Q2 BIOTECHNOLOGY & APPLIED MICROBIOLOGY Pub Date : 2023-03-15 DOI: 10.1186/s43141-023-00488-8
Hana Nadhifah, Nanik Rahmani, Wibowo Mangunwardoyo, Yopi, Akhirta Atikana, Shanti Ratnakomala, Puspita Lisdiyanti

Background: Actinomycetes isolated from marine habitats are known to have the potential for novel enzymes that are beneficial in the industry. In-depth knowledge is necessary given the variety of this bacterial group in Indonesia and the lack of published research. Actinomycetes isolates (BLH 5-14) obtained from marine sediments of Sarena Kecil, Bitung, North Sulawesi, Indonesia, showed an ability to produce pectinase and xylanase that have equal or even higher potential for pectic-oligosaccharides (POS) and xylooligosaccharides (XOS) production from raw biomass than from commercial substrates. This study's objective was to characterize both enzymes to learn more for future research and development.

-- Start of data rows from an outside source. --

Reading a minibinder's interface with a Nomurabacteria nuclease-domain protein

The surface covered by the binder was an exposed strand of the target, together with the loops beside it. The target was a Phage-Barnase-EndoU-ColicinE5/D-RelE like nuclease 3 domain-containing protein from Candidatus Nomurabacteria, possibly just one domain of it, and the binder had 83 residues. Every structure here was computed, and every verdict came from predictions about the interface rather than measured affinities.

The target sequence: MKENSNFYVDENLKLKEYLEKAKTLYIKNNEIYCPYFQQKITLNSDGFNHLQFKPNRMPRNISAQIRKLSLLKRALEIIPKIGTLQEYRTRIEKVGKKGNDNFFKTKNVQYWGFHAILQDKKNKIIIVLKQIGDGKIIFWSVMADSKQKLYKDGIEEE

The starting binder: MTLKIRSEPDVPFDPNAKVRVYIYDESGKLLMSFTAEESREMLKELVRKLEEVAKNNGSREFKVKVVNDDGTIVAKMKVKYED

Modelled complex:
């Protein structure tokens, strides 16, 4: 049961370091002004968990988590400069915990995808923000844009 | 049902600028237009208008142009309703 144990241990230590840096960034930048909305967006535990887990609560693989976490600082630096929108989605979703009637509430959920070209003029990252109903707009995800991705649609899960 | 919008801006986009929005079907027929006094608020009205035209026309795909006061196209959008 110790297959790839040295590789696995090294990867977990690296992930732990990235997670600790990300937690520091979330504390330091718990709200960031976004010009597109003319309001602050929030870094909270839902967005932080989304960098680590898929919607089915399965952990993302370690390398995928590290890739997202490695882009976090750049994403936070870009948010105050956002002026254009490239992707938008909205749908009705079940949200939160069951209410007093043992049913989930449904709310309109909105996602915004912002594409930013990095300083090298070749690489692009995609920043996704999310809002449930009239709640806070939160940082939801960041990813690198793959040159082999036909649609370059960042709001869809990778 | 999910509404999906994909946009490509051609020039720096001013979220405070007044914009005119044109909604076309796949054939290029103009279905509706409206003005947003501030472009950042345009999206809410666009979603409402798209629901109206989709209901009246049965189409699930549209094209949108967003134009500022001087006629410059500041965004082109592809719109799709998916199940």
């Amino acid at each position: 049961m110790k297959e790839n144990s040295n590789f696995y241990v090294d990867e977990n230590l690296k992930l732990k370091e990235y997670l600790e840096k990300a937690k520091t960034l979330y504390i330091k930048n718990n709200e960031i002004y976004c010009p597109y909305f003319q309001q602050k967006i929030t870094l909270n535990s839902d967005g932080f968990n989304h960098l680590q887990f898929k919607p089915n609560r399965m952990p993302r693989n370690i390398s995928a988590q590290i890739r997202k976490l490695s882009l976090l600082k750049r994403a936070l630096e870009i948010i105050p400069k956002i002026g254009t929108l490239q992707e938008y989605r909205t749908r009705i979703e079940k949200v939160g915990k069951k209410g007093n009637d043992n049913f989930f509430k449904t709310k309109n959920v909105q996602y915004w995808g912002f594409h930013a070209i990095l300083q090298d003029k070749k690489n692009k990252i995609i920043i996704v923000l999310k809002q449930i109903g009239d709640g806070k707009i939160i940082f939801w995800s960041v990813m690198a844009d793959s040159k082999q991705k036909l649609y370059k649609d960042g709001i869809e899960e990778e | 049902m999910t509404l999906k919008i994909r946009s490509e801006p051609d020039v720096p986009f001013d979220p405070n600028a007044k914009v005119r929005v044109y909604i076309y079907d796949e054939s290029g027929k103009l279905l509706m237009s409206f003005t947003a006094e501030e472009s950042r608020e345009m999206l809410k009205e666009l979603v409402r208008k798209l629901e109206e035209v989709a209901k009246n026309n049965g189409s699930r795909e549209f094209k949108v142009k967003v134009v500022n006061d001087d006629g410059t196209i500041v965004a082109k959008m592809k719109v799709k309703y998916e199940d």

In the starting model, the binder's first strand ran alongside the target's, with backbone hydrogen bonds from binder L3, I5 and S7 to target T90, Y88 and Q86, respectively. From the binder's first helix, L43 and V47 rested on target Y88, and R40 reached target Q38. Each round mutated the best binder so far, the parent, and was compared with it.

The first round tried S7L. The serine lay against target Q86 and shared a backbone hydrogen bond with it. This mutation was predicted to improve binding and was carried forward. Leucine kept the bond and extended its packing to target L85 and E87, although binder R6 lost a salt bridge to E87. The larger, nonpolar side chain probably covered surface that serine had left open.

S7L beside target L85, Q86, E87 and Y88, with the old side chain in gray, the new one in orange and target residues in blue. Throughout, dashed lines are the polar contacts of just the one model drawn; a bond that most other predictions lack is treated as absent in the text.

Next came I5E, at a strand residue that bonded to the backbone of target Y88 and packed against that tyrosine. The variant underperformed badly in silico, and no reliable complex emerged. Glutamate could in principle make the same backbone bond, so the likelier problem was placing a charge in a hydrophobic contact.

Results: Pectinase had the highest activity on the 6th day (1.44±0.08 U/mL) at the optimum pH of 8.0 and optimum temperature of 50 °C. Xylanase had the maximum activity on the 6th day (4.33±0.03 U/mL) at optimum pH 6.0 and optimum temperature 60 °C. Hydrolysis and thin layer chromatography also showed that pectinase was able to produce monosaccharides such as galacturonic acid (P1), and xylanase was able to yield oligosaccharides such as xylotriose (X3), xylotetraose (X4), and xylopentaose (X5). BLH 5-14 identified as the genus Streptomyces based on the 16S rDNA sequences and the closely related species Streptomyces tendae (99,78%).

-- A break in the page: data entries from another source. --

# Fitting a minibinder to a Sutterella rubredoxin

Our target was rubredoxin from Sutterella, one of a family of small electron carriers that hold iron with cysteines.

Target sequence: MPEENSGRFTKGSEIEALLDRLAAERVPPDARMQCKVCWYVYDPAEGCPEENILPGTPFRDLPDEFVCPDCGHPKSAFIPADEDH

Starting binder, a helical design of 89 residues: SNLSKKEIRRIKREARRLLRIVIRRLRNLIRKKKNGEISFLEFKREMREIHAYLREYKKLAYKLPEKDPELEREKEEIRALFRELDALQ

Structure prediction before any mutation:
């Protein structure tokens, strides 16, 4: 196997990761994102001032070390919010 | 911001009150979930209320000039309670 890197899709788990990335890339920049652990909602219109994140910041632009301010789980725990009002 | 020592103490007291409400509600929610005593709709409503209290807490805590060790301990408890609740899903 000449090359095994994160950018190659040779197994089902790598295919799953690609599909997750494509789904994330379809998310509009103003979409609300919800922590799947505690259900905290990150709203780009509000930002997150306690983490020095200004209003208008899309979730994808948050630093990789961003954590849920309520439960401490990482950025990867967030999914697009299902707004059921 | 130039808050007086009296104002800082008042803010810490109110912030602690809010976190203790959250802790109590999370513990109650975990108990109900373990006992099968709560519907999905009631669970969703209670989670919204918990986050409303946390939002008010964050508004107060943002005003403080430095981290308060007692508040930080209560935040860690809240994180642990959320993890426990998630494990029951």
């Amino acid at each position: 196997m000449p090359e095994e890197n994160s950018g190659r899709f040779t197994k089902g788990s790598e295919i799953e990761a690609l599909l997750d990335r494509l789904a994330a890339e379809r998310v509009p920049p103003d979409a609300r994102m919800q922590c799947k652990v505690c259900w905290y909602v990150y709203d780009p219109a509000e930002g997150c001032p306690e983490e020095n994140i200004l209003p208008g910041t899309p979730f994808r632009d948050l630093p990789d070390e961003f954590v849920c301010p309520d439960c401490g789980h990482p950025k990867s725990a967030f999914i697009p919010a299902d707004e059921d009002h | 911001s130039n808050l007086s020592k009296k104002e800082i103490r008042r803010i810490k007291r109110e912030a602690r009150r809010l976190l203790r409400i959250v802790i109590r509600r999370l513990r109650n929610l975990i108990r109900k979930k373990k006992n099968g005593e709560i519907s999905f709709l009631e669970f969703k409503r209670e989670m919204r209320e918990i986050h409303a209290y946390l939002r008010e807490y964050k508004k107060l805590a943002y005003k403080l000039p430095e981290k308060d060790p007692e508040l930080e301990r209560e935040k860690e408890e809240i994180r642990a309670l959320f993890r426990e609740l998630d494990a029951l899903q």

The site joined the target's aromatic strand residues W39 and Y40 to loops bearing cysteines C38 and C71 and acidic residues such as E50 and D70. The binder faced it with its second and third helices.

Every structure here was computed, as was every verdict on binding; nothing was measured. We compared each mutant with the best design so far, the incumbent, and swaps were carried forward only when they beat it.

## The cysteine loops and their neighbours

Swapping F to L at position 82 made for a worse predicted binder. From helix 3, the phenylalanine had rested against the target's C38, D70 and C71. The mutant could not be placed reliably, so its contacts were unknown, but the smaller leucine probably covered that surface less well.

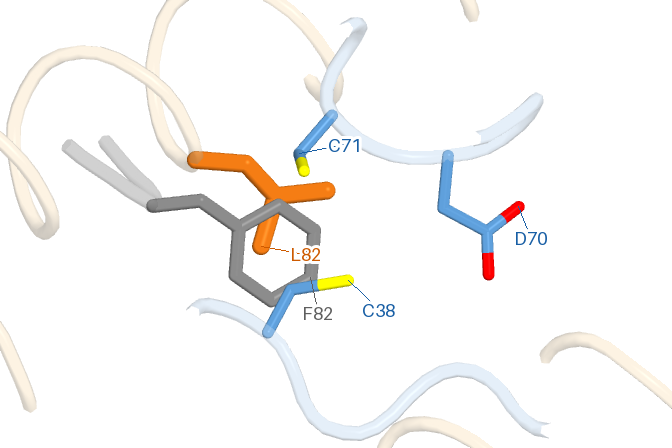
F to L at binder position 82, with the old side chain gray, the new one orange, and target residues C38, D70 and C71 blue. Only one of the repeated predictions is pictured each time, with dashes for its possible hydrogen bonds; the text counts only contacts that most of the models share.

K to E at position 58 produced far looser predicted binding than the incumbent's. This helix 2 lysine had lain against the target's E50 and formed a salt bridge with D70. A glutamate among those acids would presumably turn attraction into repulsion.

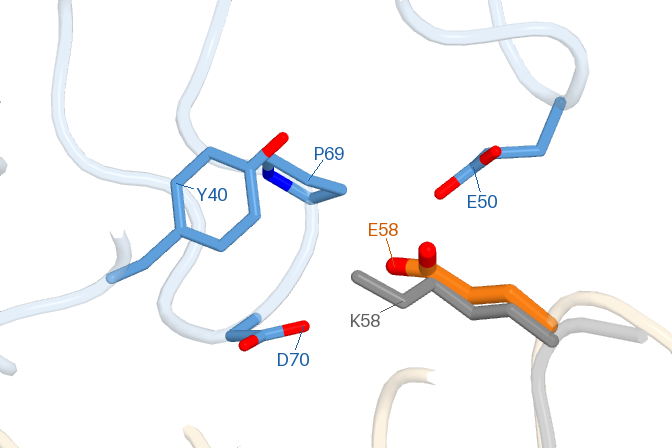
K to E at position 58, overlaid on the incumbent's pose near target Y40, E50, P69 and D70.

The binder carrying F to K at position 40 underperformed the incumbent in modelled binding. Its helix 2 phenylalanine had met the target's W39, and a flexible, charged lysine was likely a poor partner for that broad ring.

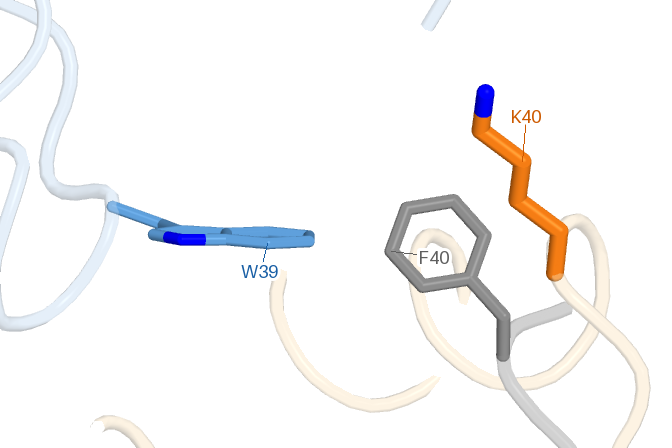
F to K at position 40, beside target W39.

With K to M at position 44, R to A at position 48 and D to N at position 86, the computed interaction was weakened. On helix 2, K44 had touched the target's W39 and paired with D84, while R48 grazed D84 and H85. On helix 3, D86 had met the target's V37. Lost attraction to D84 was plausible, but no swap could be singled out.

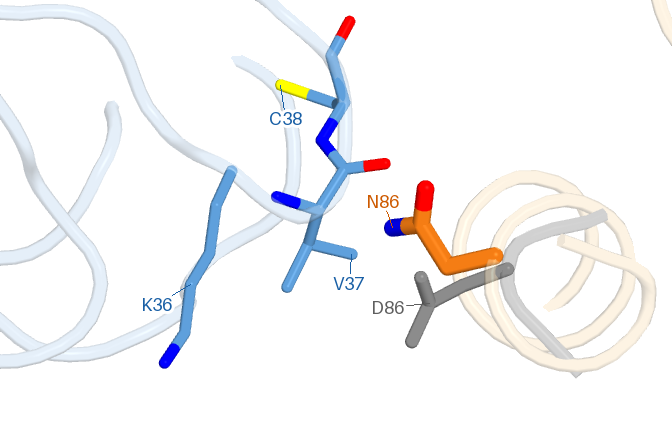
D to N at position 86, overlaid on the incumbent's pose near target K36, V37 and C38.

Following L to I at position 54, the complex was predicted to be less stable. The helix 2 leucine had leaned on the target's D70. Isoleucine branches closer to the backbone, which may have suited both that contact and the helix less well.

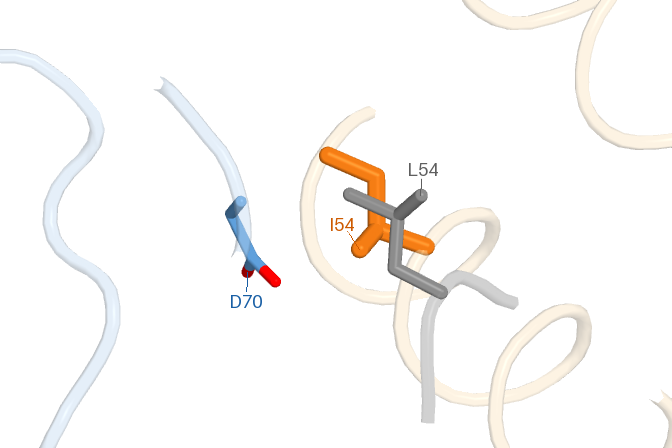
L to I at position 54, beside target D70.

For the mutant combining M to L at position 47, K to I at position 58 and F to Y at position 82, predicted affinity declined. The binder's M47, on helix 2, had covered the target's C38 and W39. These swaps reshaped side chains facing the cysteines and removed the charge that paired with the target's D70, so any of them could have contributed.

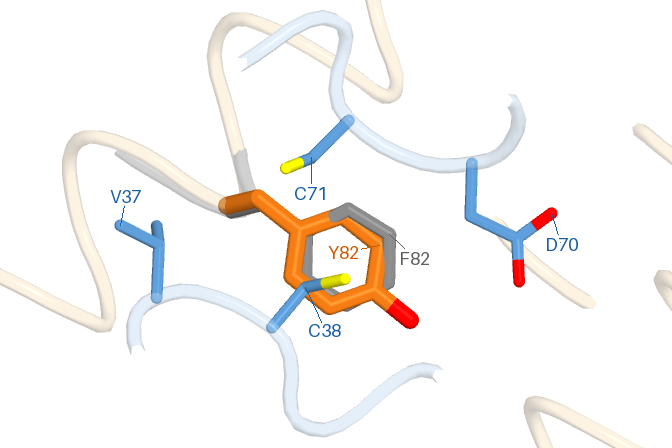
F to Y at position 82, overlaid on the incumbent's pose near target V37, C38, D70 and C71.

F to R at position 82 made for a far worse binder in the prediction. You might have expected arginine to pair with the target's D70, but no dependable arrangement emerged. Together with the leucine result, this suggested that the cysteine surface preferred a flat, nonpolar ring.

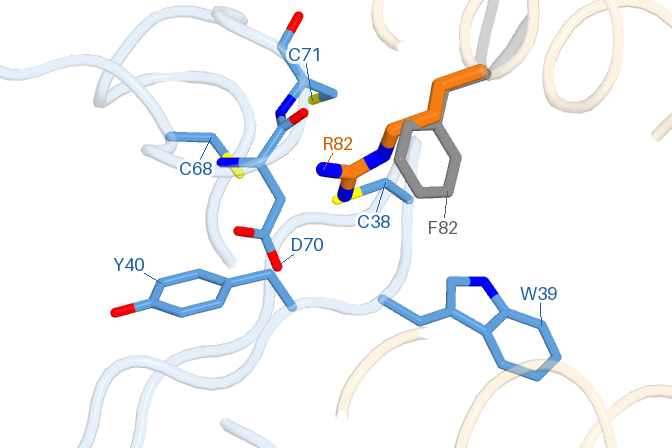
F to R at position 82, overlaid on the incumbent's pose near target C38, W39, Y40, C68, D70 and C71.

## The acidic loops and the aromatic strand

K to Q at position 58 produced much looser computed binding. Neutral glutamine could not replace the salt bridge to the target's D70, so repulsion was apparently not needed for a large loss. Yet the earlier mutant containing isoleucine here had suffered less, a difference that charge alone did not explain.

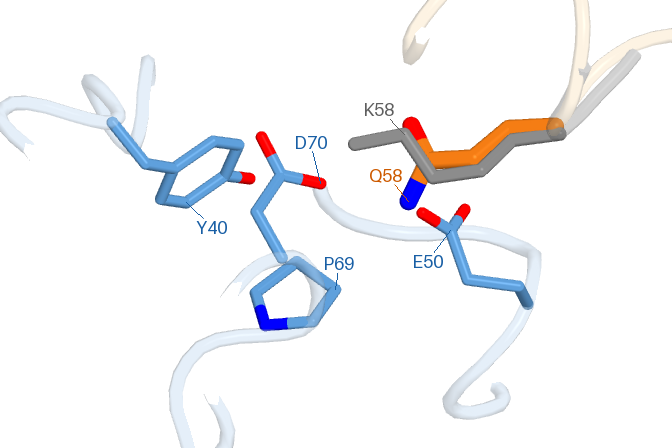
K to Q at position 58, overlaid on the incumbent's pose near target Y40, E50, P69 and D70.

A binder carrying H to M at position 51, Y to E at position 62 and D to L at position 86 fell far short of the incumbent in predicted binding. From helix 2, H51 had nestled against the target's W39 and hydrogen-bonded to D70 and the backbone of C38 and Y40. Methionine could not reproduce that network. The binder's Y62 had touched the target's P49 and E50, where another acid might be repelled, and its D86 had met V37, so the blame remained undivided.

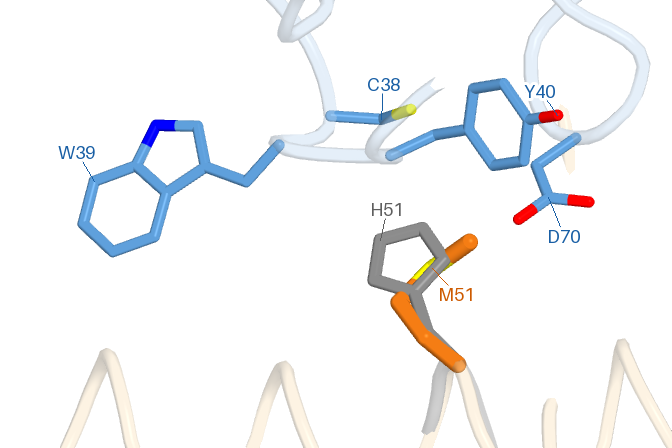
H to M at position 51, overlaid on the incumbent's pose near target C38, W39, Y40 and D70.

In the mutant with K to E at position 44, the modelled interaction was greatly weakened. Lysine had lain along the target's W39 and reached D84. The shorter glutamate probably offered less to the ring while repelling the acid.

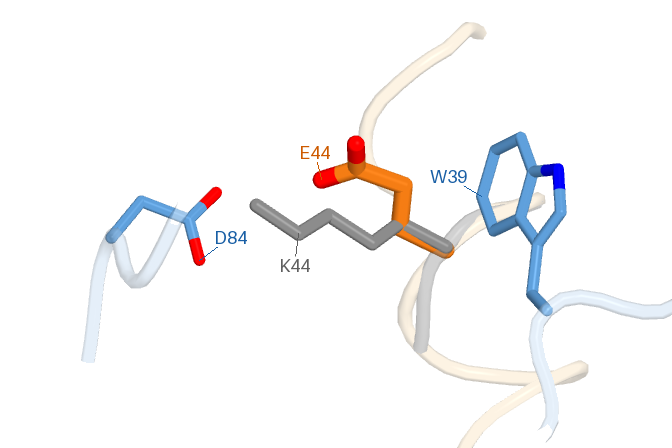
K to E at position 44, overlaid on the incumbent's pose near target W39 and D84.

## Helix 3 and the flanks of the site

Conclusions: In the eco-friendly paper bleaching industry, Streptomyces tendae has demonstrated the potential to create enzymes with properties that can be active in a wide range of pH levels. The oligosaccharides have the potential as prebiotics or dietary supplements with anti-cancer properties. Further research is needed to optimize the production, purification, and development of the application of pectinase and xylanase enzymes produced by Actinomycetes isolates.

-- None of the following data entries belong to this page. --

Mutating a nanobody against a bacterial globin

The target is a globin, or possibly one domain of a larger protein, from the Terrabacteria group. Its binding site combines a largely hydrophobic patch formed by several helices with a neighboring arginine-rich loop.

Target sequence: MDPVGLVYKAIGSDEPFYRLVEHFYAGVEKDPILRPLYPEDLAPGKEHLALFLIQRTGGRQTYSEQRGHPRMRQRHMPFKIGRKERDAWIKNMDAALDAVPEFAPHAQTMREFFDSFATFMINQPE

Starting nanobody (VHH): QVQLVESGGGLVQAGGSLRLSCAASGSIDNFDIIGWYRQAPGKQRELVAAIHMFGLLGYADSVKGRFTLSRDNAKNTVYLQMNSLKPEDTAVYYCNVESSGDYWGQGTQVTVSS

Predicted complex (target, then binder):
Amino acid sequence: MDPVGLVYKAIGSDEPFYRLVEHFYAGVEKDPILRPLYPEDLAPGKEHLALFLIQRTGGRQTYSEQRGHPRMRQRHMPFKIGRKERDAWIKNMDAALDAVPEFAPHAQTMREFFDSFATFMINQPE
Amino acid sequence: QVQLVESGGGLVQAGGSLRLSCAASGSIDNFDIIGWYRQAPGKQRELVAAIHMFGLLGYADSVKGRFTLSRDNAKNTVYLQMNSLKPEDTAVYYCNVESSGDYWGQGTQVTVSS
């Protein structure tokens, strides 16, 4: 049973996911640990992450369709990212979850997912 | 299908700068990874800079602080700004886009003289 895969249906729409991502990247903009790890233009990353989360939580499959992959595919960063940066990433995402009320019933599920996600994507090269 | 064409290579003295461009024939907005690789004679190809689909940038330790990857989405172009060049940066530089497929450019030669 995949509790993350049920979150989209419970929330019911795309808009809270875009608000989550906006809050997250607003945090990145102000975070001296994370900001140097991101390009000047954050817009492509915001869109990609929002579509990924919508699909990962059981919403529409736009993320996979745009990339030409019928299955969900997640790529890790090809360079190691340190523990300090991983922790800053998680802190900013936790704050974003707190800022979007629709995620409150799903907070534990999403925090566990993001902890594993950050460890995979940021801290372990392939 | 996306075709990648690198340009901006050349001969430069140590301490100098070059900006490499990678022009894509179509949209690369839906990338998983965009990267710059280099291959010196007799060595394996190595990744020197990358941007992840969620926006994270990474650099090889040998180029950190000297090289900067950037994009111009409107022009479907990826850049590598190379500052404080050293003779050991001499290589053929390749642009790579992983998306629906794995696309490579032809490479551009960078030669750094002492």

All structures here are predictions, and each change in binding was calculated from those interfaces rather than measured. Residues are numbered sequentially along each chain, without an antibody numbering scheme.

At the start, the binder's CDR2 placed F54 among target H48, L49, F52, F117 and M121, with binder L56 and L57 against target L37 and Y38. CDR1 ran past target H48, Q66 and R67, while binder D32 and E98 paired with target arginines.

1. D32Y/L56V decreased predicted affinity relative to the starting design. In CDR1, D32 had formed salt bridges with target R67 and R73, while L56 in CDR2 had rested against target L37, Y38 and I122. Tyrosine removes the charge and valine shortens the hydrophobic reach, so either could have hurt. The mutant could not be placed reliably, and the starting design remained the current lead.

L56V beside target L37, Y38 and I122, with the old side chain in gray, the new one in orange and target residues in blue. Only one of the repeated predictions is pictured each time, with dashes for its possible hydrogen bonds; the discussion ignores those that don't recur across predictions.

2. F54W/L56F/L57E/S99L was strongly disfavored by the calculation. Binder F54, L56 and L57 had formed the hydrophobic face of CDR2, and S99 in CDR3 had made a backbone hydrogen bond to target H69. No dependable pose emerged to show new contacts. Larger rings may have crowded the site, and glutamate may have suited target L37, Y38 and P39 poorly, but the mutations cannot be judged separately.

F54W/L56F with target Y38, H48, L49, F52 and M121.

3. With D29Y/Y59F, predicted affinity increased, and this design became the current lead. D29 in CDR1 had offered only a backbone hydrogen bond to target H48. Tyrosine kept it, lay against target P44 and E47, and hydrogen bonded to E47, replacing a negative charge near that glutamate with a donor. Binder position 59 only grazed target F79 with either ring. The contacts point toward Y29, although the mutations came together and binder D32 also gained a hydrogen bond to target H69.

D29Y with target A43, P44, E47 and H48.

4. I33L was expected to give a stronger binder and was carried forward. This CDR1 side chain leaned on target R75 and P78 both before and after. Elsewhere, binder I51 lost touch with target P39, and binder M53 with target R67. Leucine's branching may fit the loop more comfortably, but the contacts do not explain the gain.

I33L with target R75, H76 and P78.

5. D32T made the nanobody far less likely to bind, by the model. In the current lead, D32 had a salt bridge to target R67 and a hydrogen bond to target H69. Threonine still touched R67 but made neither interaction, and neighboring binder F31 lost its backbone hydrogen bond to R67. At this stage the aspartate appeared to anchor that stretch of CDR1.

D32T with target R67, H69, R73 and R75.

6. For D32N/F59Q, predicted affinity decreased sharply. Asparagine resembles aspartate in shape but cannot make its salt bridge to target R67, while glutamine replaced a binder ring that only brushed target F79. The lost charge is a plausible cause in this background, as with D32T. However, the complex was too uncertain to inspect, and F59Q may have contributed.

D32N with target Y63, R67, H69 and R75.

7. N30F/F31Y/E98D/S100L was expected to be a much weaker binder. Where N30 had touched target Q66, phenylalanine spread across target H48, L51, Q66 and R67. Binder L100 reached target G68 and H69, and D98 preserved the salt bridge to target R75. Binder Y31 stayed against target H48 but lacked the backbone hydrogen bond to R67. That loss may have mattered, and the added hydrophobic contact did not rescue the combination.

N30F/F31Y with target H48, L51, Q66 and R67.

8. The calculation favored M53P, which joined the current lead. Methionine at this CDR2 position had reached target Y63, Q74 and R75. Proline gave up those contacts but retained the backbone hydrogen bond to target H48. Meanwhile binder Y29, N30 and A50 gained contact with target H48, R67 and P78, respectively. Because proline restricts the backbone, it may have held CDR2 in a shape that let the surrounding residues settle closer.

背景:从海洋生境中分离的放线菌被认为具有在工业上有益的新酶的潜力。鉴于印度尼西亚这种细菌群的多样性和缺乏已发表的研究,深入的知识是必要的。从印度尼西亚北苏拉威西岛比东的Sarena Kecil海洋沉积物中获得的放线菌分离物(BLH 5-14)显示出生产果胶酶和木聚糖酶的能力,从原料生物质中生产果胶寡糖(POS)和低聚木糖(XOS)的潜力与从商业底物中生产相同甚至更高。这项研究的目的是表征这两种酶,以便为未来的研究和开发了解更多。结果:最适pH为8.0,最适温度为50℃时,果胶酶在第6天的活性最高(1.44±0.08 U/mL)。在最适pH 6.0、最适温度60℃条件下,木聚糖酶活性在第6天达到最大值(4.33±0.03 U/mL)。水解和薄层色谱还表明,果胶酶能产生半乳糖醛酸(P1)等单糖,木聚糖酶能产生木糖三糖(X3)、木糖四糖(X4)和木糖戊糖(X5)等低聚糖。根据16S rDNA序列,BLH 5-14被鉴定为链霉菌属(Streptomyces tendae),近缘种链霉菌(Streptomyces tendae)为99.78%。结论:在环保纸张漂白行业,趋势链霉菌已经证明了创造酶的潜力,这些酶可以在很宽的pH水平范围内发挥活性。低聚糖具有作为益生元或具有抗癌特性的膳食补充剂的潜力。放线菌分离物产生的果胶酶和木聚糖酶的优化生产、纯化和开发应用有待进一步研究。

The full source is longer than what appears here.